La normativa europea marca las excepciones al derecho a deducir IVA 

Según aclaro Vázquez, el Tribunal de Justicia de la Unión Europea recordó que las excepciones al derecho a deducir el IVA deben interpretarse de forma estricta y sólo pueden aplicarse cuando estén expresamente previstas en la normativa europea.  

Una de esas excepciones es la denominada cláusula de standstill, recogida en el segundo párrafo del Artículo 176 de la Directiva del IVA, que permite a los Estados mantener las limitaciones a la deducción que ya existían cuando se incorporaron a la Unión Europea. 

En este caso, el Tribunal Supremo español planteó dudas sobre si España podía aplicar esa excepción, ya que la prohibición de deducir el IVA de determinados gastos se introdujo el mismo día en que el país se integró en la Comunidad Europea, el 1 de enero de 1986. 

Sin embargo, el TJUE concluyó que esa circunstancia no impide mantener la limitación. Según explicó, antes de la introducción del IVA en España no existía un sistema general de deducción, por lo que la entrada en vigor de esa exclusión no supuso en la práctica ningún cambio para las empresas. 

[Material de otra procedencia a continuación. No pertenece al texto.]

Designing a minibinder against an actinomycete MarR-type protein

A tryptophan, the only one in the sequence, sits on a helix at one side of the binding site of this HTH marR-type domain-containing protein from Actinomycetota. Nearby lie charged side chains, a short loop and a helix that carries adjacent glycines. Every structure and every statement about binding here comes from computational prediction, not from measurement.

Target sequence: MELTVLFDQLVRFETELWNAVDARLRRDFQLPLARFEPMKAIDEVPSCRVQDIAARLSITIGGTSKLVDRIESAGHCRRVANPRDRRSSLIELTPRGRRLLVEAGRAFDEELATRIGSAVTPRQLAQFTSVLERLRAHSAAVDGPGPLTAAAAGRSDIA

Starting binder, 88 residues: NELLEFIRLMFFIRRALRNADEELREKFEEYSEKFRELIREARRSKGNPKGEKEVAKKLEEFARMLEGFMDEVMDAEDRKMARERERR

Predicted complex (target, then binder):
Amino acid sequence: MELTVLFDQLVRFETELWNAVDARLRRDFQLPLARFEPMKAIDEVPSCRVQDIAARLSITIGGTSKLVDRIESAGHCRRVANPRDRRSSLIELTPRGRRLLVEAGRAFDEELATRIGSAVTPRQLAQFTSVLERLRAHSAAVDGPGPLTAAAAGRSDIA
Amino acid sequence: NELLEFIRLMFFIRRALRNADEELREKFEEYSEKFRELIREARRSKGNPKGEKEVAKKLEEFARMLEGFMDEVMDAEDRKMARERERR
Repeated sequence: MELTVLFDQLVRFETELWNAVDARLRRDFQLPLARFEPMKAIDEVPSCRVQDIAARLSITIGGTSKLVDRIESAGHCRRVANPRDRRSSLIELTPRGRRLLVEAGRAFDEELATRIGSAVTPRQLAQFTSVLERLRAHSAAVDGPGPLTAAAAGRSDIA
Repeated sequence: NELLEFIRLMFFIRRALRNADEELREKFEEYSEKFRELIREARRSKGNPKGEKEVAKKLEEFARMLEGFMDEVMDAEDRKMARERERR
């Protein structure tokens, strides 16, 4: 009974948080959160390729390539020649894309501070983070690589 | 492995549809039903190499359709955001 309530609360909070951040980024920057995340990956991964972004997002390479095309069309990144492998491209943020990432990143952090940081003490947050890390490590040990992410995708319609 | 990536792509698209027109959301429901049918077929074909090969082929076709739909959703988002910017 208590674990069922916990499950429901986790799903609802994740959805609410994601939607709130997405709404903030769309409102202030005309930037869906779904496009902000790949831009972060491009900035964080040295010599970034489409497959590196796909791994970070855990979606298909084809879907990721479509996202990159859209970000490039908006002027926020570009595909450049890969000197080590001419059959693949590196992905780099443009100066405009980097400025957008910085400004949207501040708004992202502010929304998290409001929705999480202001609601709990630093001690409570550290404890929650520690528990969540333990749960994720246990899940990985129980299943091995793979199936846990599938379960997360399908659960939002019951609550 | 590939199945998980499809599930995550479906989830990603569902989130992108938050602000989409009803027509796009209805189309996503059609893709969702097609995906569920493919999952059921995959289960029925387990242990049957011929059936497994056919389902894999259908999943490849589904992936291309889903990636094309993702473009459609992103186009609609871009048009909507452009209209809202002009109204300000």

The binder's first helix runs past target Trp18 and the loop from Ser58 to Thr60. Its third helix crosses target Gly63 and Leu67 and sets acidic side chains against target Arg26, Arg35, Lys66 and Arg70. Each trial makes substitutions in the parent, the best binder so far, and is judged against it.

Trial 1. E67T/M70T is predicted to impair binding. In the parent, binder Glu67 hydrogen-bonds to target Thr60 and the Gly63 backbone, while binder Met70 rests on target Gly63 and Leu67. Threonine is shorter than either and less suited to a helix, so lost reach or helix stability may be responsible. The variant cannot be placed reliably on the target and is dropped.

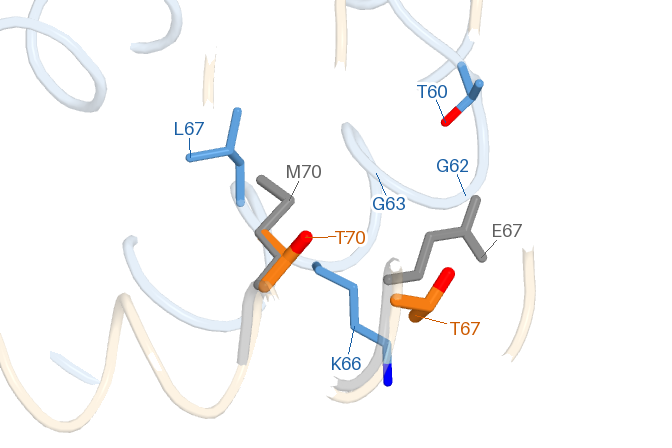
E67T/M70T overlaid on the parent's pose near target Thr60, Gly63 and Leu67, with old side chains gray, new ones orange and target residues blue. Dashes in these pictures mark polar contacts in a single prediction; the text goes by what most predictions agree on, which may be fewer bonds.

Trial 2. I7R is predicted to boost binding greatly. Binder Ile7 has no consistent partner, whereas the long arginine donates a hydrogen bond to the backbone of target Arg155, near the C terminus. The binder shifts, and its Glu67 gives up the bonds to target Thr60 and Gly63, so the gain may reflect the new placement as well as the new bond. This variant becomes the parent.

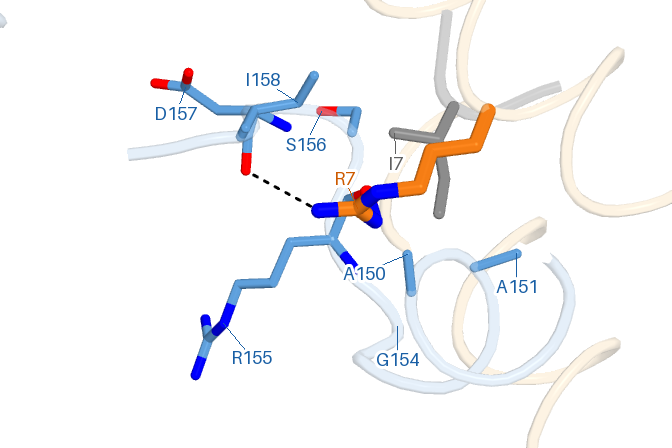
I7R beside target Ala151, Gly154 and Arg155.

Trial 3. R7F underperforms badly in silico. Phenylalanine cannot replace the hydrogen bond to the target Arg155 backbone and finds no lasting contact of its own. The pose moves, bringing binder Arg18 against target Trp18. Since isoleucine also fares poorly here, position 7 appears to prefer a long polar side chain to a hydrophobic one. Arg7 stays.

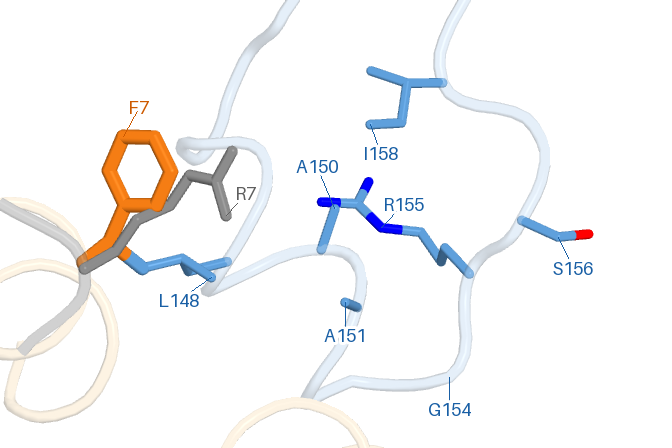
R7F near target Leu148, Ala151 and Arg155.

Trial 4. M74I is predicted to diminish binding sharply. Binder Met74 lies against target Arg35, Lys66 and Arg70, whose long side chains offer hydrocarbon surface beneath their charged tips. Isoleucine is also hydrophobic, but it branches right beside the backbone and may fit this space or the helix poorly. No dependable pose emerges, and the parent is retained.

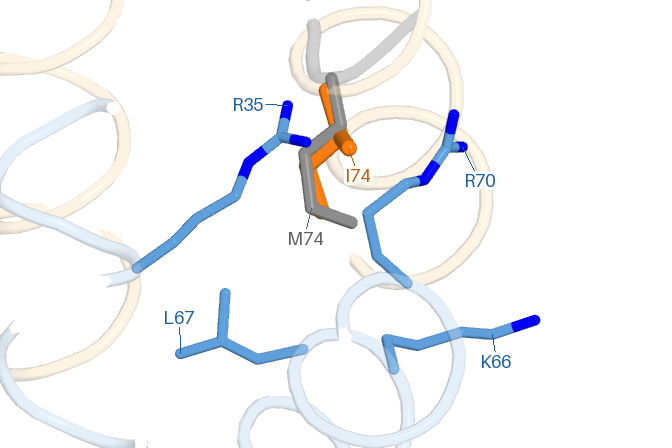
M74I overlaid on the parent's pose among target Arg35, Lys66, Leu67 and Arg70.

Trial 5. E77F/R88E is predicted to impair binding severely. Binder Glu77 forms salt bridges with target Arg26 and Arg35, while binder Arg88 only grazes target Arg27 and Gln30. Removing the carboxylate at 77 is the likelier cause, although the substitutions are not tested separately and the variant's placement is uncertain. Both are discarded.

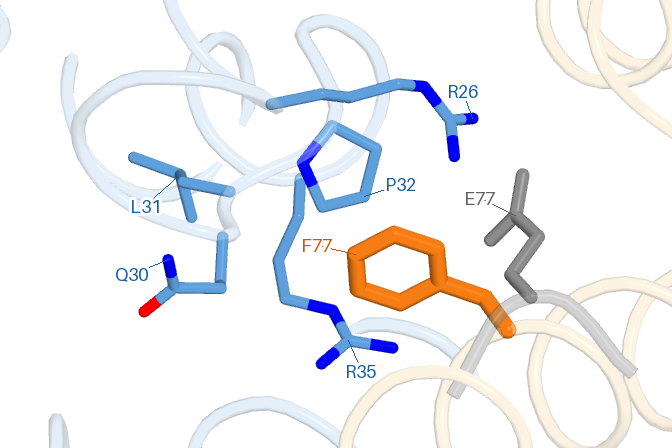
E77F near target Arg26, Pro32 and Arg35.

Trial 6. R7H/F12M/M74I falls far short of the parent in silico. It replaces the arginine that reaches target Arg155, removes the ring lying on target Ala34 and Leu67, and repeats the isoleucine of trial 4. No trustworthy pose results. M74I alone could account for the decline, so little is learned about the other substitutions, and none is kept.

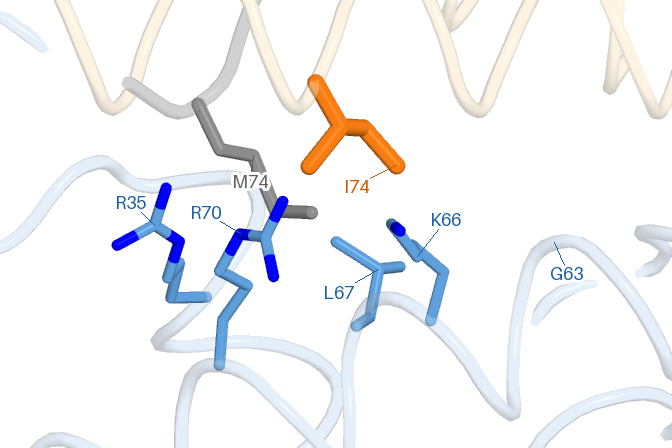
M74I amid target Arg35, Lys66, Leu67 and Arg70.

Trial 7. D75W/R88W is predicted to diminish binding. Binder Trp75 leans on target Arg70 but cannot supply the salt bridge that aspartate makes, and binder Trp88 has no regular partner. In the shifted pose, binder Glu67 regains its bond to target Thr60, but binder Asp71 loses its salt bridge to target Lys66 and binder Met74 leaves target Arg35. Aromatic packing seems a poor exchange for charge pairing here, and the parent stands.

La problemática llegó hasta el TJUE por un caso con la empresa Randstad 

El caso que ha resuelto el TJUE viene de la siguiente problemática: la empresa Randstad España compró: 

  • Entradas para partidos del Real Madrid C.F. 
  • Entradas del F.C. Barcelona.
  • Accesos al Gran Premio de España de Fórmula 1 de Montmeló (Barcelona).

Estas entradas se regalaban a clientes, como forma de relación comercial. Por eso, la empresa hizo algo habitual: se dedujo el IVA de esas entradas. Pero Hacienda lo rechazó diciendo que no se puede deducirte el IVA de gastos recreativos o de representación, como invitar a clientes a espectáculos. 

El caso llegó hasta el Tribunal Supremo español, que dudaba de si esa prohibición española era compatible con la normativa europea del IVA. El procedimiento en estos casos es acudir al Tribunal de Justicia de la Unión Europea.

Según aclaró el fiscalista, que “el TJUE considera que excluir de la deducibilidad del IVA al impuesto soportado en las atenciones a clientes es conforme a la Directiva IVA”. 

Es decir, la normativa española que impide deducir el IVA de entradas a espectáculos o gastos de atención a clientes es compatible con el derecho europeo. 

Esto determina que, efectivamente, las empresas y autónomos que regalen entradas para eventos o espectáculos a sus clientes no tienen derecho a deducir el IVA de las mismas. 

Randstad decía que esa norma no debería aplicarse porque contradice el derecho europeo. Pero España respondió que se podía mantener esa prohibición porque existía cuando entramos en la UE.